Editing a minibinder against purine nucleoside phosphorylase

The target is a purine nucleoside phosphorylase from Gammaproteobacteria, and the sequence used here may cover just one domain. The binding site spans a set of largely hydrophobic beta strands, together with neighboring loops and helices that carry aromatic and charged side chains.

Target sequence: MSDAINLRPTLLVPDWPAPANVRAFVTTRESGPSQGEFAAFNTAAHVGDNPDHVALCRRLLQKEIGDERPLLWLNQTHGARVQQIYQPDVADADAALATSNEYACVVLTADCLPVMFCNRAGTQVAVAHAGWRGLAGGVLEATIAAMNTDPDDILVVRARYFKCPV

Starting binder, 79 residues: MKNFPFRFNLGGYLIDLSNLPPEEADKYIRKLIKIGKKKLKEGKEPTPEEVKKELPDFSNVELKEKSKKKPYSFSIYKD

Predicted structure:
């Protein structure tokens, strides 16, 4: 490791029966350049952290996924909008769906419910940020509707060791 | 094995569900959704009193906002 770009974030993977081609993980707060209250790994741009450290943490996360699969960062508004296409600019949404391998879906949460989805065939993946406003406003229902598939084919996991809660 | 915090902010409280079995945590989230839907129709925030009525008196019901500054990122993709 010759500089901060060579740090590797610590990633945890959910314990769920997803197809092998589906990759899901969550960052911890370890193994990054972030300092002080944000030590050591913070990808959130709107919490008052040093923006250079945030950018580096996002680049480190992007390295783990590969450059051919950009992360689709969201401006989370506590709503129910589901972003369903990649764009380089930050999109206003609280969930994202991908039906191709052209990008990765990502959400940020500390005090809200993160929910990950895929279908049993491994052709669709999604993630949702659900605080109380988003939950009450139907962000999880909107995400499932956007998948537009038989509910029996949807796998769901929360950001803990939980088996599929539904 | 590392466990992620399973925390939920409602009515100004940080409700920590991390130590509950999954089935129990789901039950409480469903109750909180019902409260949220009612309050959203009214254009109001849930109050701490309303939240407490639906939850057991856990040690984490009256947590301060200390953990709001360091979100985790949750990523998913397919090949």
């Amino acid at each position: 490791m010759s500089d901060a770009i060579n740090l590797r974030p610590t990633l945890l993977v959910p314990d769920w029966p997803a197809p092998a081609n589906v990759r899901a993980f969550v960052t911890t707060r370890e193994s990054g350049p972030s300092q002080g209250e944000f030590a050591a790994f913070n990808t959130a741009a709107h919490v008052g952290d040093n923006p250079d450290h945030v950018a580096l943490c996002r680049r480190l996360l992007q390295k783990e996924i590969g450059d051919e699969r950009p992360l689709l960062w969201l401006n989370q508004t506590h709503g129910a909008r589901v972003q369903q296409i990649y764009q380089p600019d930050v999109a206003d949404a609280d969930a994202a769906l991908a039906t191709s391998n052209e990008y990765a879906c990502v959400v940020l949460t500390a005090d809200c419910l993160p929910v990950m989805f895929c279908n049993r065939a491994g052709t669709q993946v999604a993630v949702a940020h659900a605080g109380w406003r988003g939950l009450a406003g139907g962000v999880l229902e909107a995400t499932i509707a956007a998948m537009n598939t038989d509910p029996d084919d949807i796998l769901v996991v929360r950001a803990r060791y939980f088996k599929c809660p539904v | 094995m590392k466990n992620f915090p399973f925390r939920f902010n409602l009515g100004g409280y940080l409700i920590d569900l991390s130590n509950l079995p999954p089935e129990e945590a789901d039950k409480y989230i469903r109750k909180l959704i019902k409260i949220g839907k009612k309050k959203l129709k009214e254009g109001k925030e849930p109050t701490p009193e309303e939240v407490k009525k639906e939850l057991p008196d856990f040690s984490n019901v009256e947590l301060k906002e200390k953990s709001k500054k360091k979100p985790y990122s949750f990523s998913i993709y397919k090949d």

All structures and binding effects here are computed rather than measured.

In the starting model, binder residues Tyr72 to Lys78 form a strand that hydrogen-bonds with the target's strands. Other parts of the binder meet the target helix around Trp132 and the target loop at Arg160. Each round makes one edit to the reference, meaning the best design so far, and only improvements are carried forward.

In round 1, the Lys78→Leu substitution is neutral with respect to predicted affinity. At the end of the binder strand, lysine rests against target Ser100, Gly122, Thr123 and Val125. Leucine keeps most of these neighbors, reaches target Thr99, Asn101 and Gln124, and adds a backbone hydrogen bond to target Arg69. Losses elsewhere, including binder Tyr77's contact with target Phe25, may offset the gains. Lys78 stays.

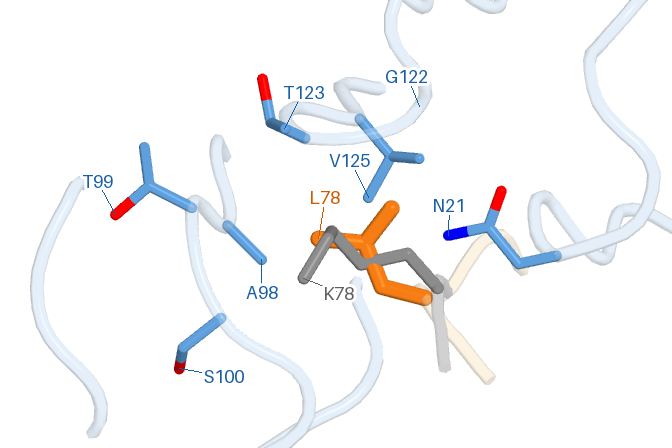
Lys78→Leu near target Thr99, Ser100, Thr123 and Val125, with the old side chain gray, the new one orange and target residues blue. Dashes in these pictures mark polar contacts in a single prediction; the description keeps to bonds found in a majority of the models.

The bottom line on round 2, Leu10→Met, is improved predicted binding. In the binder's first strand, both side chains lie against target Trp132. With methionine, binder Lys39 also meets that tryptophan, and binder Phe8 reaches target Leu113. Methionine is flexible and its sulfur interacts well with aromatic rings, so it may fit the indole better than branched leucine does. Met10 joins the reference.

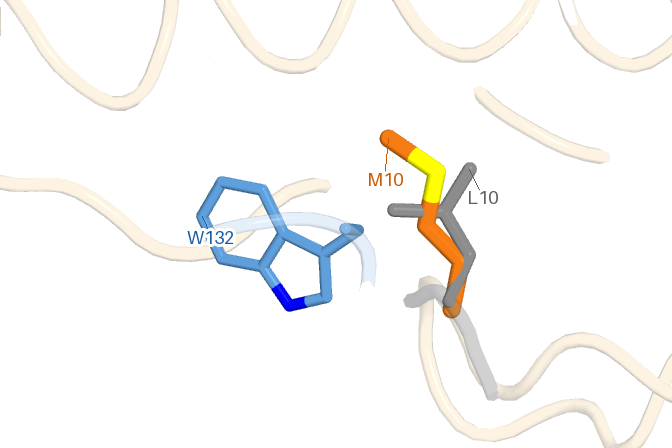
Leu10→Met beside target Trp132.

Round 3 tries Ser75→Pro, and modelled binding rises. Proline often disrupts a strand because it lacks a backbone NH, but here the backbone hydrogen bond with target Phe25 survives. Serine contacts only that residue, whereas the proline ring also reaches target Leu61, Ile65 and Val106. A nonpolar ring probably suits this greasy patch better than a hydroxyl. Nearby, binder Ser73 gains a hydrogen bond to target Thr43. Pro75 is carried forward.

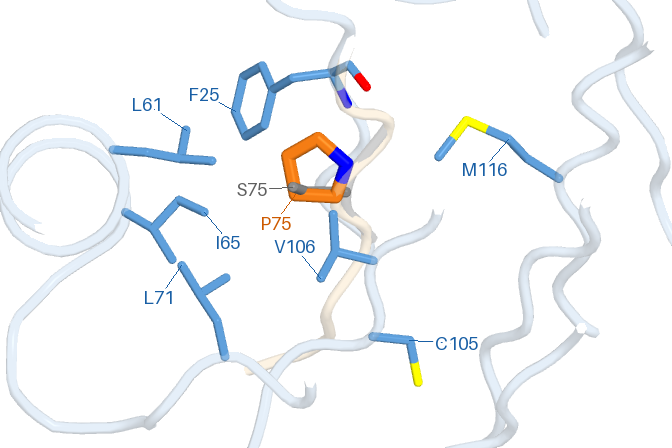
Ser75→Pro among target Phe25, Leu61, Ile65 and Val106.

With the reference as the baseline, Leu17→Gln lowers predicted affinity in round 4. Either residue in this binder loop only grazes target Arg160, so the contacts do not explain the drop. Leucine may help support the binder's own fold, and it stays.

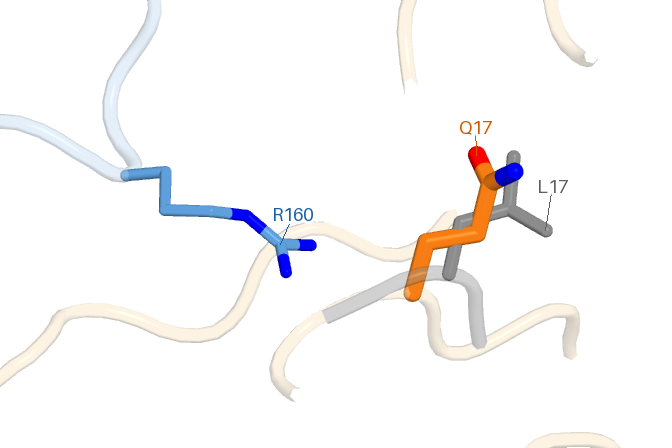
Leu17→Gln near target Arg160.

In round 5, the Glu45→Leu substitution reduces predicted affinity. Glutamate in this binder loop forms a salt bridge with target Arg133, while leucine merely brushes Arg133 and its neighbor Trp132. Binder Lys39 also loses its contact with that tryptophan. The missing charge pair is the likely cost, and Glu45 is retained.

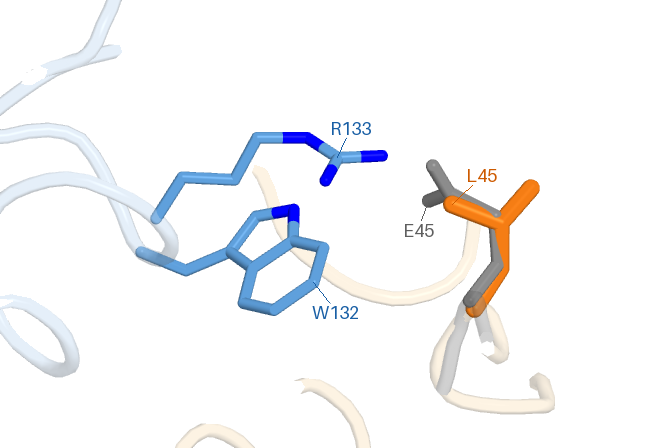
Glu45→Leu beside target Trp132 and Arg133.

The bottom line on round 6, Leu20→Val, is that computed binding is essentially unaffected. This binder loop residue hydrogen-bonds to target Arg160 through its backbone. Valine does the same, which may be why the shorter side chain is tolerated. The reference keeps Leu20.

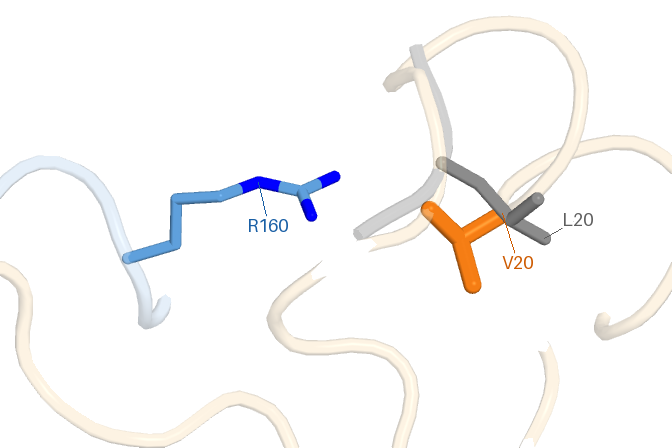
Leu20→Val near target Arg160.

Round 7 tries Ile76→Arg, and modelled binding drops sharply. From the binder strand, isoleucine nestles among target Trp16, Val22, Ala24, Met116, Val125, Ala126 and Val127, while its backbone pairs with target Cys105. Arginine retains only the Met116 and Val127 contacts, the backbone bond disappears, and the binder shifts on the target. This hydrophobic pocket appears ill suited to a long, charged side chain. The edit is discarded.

§

### Task item
Every line from the one containing "In round 5, the" through the end of the entries above is to be copied exactly; pictures are to be left out.

### Solution for this task
In round 5, the Glu45→Leu substitution reduces predicted affinity. Glutamate in this binder loop forms a salt bridge with target Arg133, while leucine merely brushes Arg133 and its neighbor Trp132. Binder Lys39 also loses its contact with that tryptophan. The missing charge pair is the likely cost, and Glu45 is retained.

Glu45→Leu beside target Trp132 and Arg133.

The bottom line on round 6, Leu20→Val, is that computed binding is essentially unaffected. This binder loop residue hydrogen-bonds to target Arg160 through its backbone. Valine does the same, which may be why the shorter side chain is tolerated. The reference keeps Leu20.

Leu20→Val near target Arg160.

Round 7 tries Ile76→Arg, and modelled binding drops sharply. From the binder strand, isoleucine nestles among target Trp16, Val22, Ala24, Met116, Val125, Ala126 and Val127, while its backbone pairs with target Cys105. Arginine retains only the Met116 and Val127 contacts, the backbone bond disappears, and the binder shifts on the target. This hydrophobic pocket appears ill suited to a long, charged side chain. The edit is discarded.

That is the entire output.